Though it is internship, you are still in the position to educate believers (and non-believers), equip evangelists and serve God don’t be afraid for you have been prepared well! (Those college professors really do know what they are talking about!)

Midway through internship, I returned to school with my fellow interns to reflect and re-energize for the second half of the year. During our time together, one of our professors shared these words with us: “I trust you.”  Next to the word “love,” “trust” is something I take very seriously. It’s a word that means I have earned the respect of another person that has built a relationship with me and knows who I am and what I am capable of. In that moment, I knew God had led me in the right direction and given me purpose as his servant. My teachers, classes, and experiences had given me the tools to serve God and His people. My calling (and yours) is bigger than just DCE ministry–for God has put us here for a reason, to glorify and serve Him, sharing the Gospel of Jesus Christ wherever we go.

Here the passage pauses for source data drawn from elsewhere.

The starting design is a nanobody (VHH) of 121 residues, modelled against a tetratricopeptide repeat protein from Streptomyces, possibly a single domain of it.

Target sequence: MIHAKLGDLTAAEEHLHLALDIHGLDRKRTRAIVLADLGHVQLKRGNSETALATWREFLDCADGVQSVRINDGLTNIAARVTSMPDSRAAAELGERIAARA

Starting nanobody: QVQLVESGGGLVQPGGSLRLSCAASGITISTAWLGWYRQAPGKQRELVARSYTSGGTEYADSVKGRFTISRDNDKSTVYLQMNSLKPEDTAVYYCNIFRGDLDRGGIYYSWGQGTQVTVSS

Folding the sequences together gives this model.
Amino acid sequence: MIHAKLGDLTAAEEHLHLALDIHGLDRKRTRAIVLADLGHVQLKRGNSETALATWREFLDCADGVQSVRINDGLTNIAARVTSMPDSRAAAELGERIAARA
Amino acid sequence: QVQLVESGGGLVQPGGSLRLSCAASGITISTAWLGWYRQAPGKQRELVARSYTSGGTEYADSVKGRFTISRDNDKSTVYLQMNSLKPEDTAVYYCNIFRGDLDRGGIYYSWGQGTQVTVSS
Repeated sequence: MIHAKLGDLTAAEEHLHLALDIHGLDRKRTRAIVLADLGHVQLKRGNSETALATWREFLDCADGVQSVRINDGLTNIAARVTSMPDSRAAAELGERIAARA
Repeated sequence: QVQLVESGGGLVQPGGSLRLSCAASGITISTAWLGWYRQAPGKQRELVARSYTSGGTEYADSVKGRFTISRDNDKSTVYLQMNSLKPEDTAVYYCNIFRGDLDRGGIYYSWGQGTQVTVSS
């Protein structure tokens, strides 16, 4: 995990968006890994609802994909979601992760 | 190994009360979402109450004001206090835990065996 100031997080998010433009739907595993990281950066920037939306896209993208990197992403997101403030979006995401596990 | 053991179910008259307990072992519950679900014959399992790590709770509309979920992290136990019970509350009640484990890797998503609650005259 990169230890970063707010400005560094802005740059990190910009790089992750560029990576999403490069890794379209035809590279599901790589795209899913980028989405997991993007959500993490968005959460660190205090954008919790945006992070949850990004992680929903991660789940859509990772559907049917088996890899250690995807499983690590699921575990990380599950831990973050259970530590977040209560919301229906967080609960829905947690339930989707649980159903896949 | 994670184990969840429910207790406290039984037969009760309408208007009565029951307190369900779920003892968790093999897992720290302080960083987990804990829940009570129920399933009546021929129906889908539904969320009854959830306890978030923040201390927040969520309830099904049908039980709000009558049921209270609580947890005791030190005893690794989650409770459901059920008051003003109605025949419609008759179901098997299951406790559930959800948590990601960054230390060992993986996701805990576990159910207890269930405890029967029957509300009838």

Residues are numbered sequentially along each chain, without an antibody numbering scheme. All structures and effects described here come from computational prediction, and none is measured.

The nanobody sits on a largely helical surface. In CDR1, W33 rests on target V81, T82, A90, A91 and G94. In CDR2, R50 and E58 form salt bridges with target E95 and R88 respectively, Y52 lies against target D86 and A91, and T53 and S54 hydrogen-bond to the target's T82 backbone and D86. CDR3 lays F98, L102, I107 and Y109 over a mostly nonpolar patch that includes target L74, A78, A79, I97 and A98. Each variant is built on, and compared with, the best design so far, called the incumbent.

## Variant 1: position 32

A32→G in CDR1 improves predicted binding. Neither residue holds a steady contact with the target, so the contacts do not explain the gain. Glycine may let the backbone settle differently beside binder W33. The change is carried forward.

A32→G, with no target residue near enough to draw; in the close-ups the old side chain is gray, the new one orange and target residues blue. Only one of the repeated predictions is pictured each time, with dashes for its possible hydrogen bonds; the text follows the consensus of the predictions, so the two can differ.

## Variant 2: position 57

We must first trust the one who created us, the one who prepared us, and the one who gave us faith in our Savior and Redeemer, Jesus Christ. “Trust in the LORD with all your heart and lean not on your own understanding; in all your ways acknowledge him, and he will make your paths straight.” Proverbs 3:5 6

My prayer for you as you begin internship is that you will enjoy the adventure, complete the tasks and trust God wholeheartedly through it all. God sees the big picture: the glimpses He shares with us give us the desire to share His love with others. He gives us hope that seeds are being planted as we continue to “Go and make disciples” by the power of the Holy Spirit.